Suara khas dari batu kerikil
yang terlindas roda mobil seperti mengucapkan selamat datang kepadanya begitu
mobil John melintasi jalan masuk menuju rumah kayu itu.
Masih seperti dulu. Tidak
ada yang berubah dengan rumah ini!.
Baru saja ia mematikan mesin
mobil, seorang laki-laki bertubuh gemuk berusia tiga puluhan tahun muncul dari
balik pintu dan melambaikan tangannya.
“Hi! John. Bagaimana
kabarmu?. Wah, kau semakin subur saja!”.
Eddy menepuk perut John kemudian merangkulnya.

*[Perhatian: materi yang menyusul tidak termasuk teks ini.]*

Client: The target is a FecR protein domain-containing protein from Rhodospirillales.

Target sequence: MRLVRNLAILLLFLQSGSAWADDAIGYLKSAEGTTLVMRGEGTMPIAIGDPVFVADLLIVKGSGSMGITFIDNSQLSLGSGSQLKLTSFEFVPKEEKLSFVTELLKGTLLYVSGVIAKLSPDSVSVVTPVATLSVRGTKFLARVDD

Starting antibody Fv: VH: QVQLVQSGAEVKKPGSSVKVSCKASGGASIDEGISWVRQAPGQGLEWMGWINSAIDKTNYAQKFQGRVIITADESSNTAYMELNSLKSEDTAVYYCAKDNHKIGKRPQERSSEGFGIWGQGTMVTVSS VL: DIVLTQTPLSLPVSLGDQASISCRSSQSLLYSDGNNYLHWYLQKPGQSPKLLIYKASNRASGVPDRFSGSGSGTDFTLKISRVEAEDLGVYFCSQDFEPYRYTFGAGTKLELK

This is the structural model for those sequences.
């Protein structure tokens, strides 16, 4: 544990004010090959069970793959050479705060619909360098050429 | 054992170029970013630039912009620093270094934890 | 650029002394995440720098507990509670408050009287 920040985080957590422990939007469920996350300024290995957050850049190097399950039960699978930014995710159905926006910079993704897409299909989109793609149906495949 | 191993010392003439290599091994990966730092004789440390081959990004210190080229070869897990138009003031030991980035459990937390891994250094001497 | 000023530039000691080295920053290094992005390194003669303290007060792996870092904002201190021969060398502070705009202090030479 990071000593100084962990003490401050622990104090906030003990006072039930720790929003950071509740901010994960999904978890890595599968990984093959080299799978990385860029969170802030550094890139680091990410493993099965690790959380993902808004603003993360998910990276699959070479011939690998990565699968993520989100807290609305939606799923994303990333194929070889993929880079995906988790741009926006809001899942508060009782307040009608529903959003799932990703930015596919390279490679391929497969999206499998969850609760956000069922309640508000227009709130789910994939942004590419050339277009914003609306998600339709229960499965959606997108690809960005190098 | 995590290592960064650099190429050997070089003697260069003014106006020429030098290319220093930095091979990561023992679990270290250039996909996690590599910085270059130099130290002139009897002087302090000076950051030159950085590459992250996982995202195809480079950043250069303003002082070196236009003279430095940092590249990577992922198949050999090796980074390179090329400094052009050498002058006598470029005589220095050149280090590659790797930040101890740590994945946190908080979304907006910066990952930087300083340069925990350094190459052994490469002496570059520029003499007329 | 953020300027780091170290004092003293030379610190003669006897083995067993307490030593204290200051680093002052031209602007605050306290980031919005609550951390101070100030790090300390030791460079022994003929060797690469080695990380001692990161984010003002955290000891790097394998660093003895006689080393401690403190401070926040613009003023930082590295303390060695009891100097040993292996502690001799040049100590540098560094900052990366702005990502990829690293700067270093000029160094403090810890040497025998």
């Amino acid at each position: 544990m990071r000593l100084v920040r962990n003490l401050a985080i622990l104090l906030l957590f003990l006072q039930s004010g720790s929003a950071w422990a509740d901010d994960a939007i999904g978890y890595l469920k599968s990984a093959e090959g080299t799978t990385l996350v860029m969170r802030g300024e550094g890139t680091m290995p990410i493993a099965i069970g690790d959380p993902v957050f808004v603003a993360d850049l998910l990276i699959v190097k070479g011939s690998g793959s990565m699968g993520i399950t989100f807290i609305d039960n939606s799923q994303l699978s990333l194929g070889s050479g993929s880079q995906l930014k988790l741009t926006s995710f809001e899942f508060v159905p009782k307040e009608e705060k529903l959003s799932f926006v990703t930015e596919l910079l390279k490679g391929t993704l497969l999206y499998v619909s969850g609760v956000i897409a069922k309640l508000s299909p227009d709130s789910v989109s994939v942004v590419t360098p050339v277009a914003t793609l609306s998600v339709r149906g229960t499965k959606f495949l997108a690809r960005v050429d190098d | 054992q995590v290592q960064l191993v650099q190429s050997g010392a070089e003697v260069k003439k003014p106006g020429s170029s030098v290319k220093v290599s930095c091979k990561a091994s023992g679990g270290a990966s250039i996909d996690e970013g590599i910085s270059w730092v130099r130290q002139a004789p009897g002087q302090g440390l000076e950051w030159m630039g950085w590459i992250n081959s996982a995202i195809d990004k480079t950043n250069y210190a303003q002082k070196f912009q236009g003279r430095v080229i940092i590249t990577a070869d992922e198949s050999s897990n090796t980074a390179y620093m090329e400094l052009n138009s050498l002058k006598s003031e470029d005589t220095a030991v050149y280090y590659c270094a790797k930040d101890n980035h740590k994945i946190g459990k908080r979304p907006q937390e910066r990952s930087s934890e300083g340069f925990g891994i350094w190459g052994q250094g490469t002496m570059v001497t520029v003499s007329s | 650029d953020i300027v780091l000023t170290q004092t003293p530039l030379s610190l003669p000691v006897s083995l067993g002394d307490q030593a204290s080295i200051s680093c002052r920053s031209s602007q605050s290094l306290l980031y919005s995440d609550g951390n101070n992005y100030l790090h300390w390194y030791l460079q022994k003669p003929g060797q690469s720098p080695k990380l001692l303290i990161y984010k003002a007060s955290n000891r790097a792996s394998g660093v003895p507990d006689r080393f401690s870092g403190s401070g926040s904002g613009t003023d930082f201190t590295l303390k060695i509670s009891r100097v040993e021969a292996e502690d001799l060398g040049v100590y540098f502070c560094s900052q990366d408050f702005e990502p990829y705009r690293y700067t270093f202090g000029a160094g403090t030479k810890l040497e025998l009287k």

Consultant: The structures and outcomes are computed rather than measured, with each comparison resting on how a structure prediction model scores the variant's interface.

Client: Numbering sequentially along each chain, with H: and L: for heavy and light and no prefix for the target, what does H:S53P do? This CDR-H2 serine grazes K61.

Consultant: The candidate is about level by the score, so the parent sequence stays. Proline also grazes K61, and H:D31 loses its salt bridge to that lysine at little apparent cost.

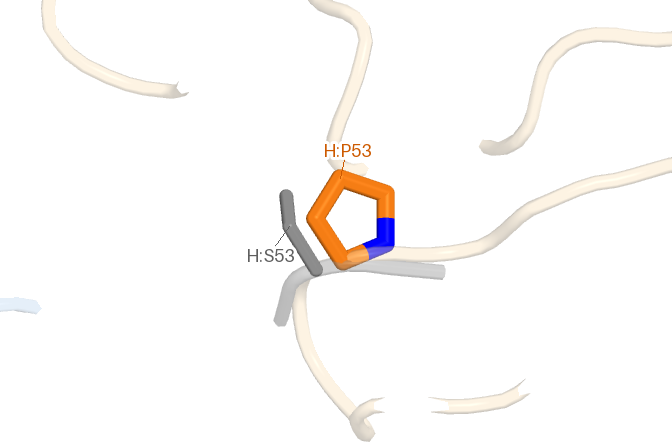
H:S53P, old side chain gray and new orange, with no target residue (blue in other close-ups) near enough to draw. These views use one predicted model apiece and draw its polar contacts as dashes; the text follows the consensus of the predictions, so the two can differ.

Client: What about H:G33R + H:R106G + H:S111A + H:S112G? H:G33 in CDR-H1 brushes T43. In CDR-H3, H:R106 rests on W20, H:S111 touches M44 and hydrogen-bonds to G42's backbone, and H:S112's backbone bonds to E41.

“Hahaha… Ini belum seberapa,
Ed. Tidak lama lagi aku akan sanggup membuatmu terjengkang!”. John balas
memeluk tubuh besar Eddy.
“Ayo kita masuk. Ibu ada di
teras belakang.”
John mengikuti Eddy memasuki
rumah. Rasa rindu yang begitu menyesakkan langsung memenuhi dadanya begitu ia
memasuki bagian dalam rumah. Masih teringat jelas dalam benaknya lima tahun yang lalu ia
dan Karen menghabiskan liburan musim panas mereka di sini, merayakan
pertunangan mereka.
“Bibi…”
Perempuan tua dengan rambut
panjang yang telah memutih seluruhnya itu menoleh dan menatap lekat pria yang
berdiri di hadapannya.
“John…?”.
Ia meletakkan tongkatnya,
mencoba bangkit menyambut. Tapi John segera mendahului memeluknya.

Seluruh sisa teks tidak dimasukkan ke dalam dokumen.